On Tuesday we drove up to the hut on Cayambe and on Wednesday we hiked up to a point at about 4900 meters / 16,075 feet and worked on skills. We climbed with just boots and then with crampons, we covered different ice axe positions, and we finished with safety procedures glacier climbing. The weather was not very good, but we still got a lot done.

We went back to the hut in the early afternoon and in the evening we had an early dinner and early to bed so we could get up at midnight for the climb of Cayambe if the weather improved enough.
I got up at midnight as planned, and I found that the weather was still not suitable. There was too much wind and rain, which is very odd for this time of year.  Thursday morning we drove back to Hacienda Guachala, and then in the afternoon to the Otavalo market. We spent another very comfortable night at Guachala.

Friday we will drive south from Guachala, past Quito, and on to Cotopaxi National Park. In the park we will drive to beautiful Tamboxi lodge. If the weather clears a little, from the lodge we will have great views of our next goal, 5790-meter / 19,997-foot Cotopxi.  We will drive and then hike to the hut on the peak Saturday, and our plan is to climb the mountain on Sunday, leaving at midnight, Saturday night. We’ll call again before the climb to give you an update.

We hope you all have a good weekend. Please wish us good luck for the exciting weekend we have planned down here!

Tuesday, January 7, 2014

Ecuador Expedition: January 3 - January 17, 2014

Ecuador Expedition: January 3 - January 17, 2014


Guides: Jose (Pepe) Landazuri
Climbers: Charles P., Fred E., Donna M., and Andy O.
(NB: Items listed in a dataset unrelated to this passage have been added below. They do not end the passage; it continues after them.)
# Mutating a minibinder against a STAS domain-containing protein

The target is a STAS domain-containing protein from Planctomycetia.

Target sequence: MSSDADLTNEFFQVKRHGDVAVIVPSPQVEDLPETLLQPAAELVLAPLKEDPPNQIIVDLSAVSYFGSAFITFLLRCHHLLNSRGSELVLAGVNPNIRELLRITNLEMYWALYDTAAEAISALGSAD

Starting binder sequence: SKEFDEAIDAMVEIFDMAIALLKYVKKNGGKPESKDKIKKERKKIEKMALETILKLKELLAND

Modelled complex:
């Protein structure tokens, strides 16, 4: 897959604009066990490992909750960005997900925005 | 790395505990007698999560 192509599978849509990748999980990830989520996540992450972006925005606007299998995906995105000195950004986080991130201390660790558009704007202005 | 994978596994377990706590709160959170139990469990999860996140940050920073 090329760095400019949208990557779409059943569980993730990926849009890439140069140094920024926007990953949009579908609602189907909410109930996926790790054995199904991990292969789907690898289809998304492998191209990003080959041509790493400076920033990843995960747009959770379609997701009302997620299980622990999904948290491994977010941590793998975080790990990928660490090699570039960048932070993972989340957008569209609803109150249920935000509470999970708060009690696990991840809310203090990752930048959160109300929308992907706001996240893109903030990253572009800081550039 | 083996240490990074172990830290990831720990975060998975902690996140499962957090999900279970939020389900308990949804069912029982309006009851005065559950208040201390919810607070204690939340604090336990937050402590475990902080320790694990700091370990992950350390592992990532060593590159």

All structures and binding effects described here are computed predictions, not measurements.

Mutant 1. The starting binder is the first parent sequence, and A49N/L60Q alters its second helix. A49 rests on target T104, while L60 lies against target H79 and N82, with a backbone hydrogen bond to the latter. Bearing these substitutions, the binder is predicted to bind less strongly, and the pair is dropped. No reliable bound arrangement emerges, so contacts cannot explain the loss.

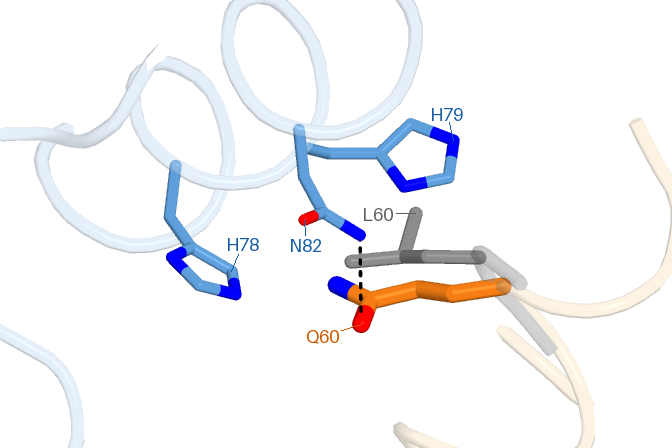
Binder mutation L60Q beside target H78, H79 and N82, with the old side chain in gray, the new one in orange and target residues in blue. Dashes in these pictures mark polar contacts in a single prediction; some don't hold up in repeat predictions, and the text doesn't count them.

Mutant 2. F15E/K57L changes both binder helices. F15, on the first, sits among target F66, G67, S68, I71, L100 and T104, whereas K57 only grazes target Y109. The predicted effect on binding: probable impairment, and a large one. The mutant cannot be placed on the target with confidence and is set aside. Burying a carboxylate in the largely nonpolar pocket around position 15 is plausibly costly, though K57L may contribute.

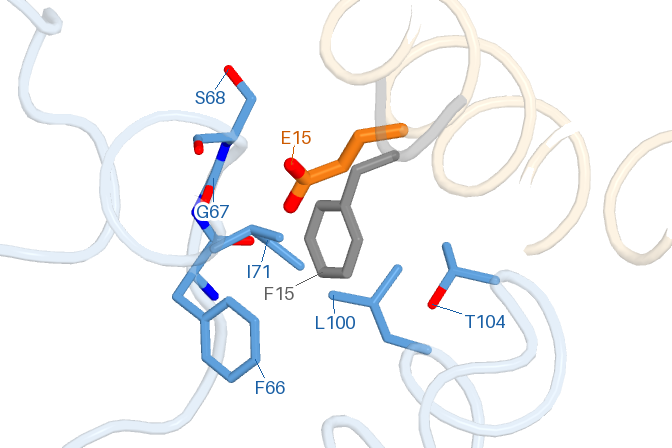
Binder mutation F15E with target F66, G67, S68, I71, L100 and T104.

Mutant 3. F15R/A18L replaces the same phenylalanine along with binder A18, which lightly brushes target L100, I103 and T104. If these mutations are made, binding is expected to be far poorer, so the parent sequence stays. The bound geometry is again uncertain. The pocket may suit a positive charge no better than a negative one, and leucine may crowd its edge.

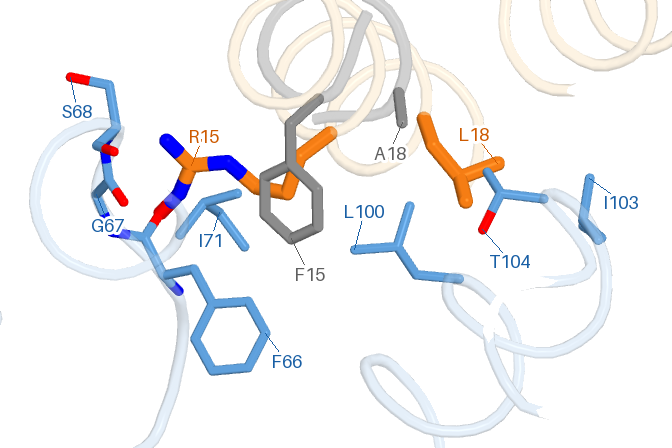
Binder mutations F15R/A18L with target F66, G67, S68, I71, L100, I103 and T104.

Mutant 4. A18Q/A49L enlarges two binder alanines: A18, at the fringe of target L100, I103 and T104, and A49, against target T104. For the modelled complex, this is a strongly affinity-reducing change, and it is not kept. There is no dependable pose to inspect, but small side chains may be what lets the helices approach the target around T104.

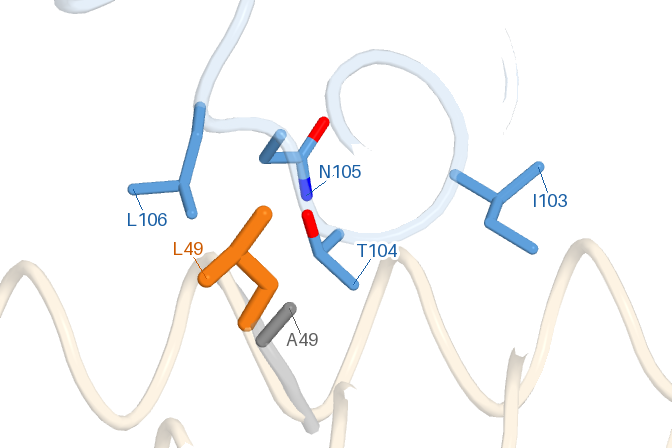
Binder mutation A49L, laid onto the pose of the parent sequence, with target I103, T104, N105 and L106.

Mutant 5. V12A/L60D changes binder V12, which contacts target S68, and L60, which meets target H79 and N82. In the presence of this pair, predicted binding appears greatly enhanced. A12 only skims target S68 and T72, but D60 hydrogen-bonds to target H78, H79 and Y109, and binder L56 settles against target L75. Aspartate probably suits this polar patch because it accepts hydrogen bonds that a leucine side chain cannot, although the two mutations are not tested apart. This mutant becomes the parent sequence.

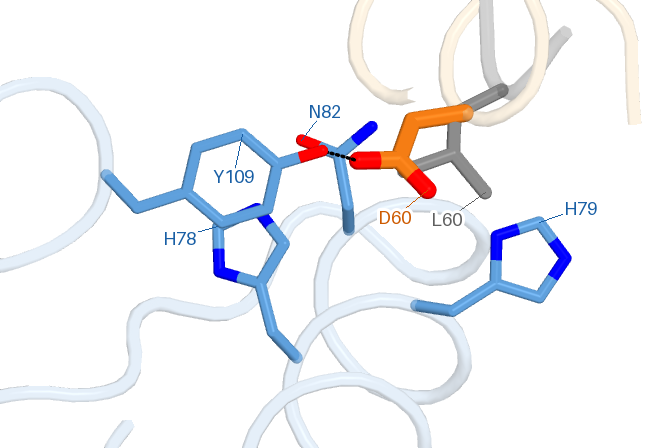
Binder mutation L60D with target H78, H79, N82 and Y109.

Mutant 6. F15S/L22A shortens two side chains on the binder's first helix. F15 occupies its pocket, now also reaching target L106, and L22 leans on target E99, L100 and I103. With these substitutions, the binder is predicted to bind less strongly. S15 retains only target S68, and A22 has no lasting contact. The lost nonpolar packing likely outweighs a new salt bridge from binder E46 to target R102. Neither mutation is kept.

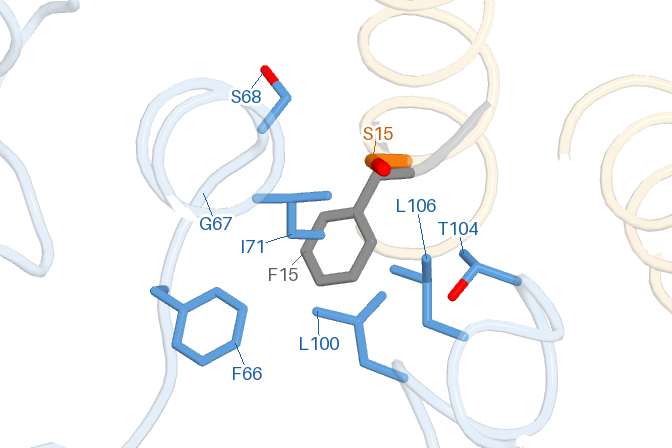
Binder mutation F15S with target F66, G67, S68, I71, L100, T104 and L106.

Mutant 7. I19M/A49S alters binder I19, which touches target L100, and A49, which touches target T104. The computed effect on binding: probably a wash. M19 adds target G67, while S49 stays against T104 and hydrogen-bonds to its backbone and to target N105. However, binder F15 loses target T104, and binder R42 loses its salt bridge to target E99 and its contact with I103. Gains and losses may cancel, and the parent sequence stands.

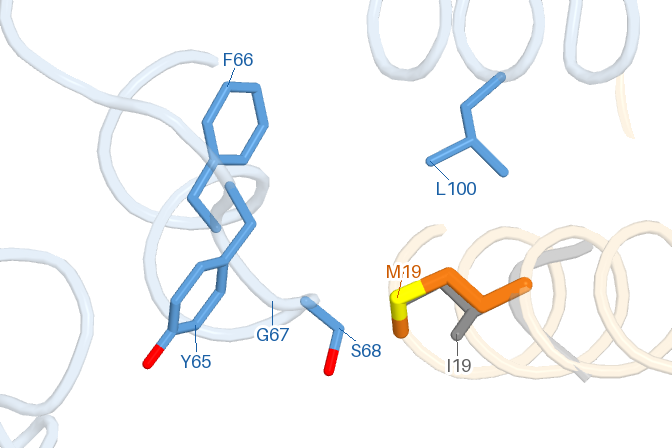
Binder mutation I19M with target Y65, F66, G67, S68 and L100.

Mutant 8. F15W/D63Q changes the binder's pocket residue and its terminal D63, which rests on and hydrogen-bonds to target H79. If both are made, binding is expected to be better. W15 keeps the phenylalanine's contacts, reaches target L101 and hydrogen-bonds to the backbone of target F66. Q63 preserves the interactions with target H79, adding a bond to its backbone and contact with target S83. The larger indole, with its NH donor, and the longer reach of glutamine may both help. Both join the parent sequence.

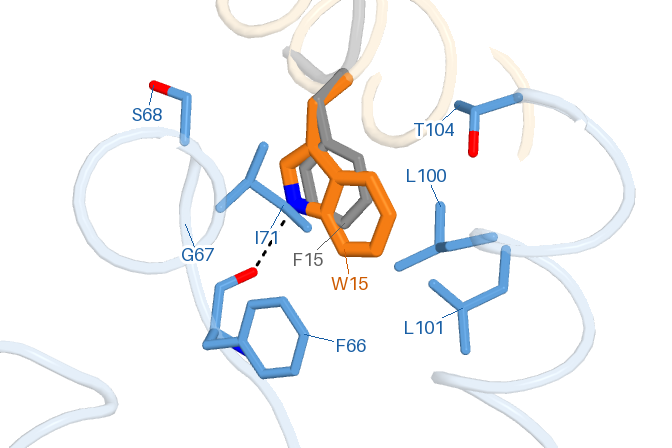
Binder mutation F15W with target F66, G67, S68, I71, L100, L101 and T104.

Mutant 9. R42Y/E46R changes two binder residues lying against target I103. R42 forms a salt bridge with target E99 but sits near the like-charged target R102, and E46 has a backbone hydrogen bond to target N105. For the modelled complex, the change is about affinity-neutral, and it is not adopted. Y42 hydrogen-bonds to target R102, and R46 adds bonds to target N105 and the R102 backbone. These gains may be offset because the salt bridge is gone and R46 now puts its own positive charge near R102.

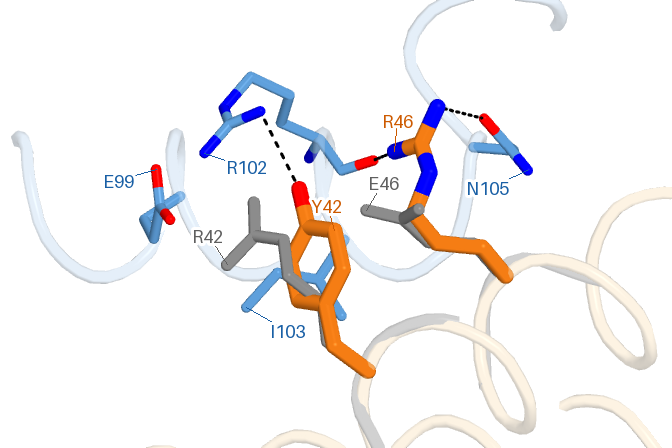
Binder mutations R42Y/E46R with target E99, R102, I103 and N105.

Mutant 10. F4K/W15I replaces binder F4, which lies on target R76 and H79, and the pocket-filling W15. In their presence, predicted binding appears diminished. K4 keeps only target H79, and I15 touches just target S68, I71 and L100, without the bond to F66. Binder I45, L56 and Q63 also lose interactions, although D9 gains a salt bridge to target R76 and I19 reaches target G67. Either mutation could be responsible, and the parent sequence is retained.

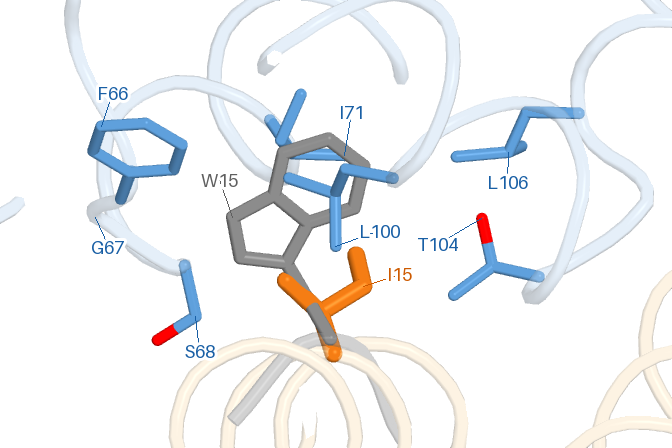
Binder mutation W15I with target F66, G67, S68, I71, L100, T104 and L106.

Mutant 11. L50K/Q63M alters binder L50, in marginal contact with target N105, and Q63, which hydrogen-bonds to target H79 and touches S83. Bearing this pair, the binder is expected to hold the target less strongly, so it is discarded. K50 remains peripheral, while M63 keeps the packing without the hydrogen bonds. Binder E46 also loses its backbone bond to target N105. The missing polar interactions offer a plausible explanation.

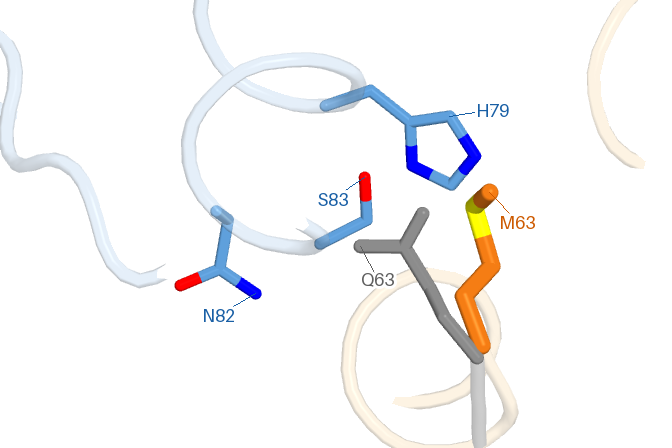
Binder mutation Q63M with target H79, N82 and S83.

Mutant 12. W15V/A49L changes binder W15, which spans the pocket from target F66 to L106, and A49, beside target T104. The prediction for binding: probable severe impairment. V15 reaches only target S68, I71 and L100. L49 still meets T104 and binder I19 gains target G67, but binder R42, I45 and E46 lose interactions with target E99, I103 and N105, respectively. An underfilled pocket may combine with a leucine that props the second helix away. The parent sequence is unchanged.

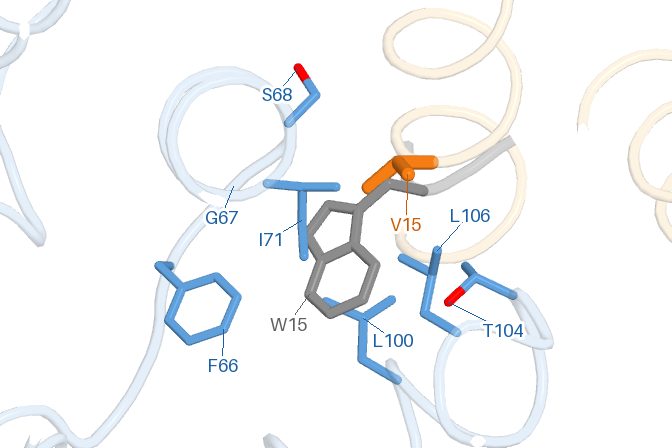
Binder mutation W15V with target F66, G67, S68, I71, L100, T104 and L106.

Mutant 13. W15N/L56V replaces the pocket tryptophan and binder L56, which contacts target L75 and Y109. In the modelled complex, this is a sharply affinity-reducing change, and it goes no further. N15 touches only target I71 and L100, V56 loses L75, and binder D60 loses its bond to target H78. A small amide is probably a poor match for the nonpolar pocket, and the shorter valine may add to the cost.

Pepe called on Sunday, January 6 with the following report:


Hello,

This is Pepe
calling from Ecuador to let you know everything is going very well here as we work on acclimatization before our high altitude ascents. 

On our first full day together, Saturday, we went to the “Middle of the World,” where we straddled the equator, went to a museum, did a little walking, and had a very good lunch. Afterwards we made a short drive to a nearby volcanic peak and took an enjoyable hike in its crater.

Today, Sunday, we climbed Pasachoa (13,776’ / 4199 m). This is a strong ream, and we made very good time. We saw condors on the way up – really beautiful! They are huge and very graceful.
And now for Monday we are looking forward to climbing Guagua Pichincha (15,670’ / 4776m). That’s the news from here. I’ll just also say that this is a fun group, and we are having a very good time together!